:: Dataset excerpts ::

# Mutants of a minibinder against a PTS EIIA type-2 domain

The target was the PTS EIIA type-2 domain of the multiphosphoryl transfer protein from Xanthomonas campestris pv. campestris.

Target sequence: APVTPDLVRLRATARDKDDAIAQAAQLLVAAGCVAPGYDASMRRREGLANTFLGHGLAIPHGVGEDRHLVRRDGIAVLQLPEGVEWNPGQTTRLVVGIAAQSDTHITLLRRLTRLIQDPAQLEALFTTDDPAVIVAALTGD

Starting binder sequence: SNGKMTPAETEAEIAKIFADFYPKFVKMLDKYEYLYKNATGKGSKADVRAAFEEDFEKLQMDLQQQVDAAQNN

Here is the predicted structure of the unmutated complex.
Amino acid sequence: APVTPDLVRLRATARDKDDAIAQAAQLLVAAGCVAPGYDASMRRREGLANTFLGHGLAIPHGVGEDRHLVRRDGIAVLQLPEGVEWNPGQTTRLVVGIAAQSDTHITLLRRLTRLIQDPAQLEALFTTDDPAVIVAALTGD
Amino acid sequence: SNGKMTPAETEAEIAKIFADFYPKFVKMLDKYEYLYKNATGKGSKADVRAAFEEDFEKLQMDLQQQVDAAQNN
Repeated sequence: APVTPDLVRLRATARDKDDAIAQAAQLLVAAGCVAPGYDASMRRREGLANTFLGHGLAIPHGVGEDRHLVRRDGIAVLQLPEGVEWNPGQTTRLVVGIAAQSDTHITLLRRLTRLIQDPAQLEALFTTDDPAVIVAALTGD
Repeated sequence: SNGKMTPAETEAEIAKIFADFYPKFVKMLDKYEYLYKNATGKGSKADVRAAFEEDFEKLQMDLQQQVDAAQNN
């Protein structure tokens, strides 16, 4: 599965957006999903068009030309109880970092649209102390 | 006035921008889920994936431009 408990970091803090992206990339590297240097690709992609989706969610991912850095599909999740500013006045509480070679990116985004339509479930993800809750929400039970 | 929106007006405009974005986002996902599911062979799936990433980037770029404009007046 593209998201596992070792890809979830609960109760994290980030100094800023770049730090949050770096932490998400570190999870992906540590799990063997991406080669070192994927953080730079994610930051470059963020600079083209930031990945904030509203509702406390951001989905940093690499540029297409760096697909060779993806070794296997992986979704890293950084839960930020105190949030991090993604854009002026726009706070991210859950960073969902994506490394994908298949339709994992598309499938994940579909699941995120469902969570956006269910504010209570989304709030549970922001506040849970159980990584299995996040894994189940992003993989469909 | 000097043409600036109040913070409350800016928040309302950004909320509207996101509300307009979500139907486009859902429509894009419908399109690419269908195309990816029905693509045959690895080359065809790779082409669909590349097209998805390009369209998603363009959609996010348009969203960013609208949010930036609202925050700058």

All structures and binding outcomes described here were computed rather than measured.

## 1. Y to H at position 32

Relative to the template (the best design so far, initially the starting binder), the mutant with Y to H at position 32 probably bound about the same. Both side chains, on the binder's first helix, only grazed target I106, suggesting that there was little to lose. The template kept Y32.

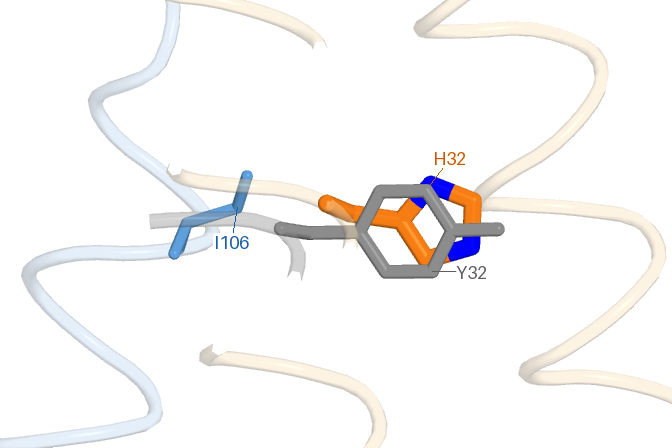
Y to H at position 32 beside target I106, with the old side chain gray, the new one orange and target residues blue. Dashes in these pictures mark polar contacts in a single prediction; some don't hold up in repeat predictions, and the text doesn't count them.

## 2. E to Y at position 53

:: TASK DETAILS ::
What number of lines in the data contain the word "SNGKMTPAETEAEIAKIFADFYPKFVKMLDKYEYLYKNATGKGSKADVRAAFEEDFEKLQMDLQQQVDAAQNN"? Give the number and nothing else.

:: ANSWER AREA ::
3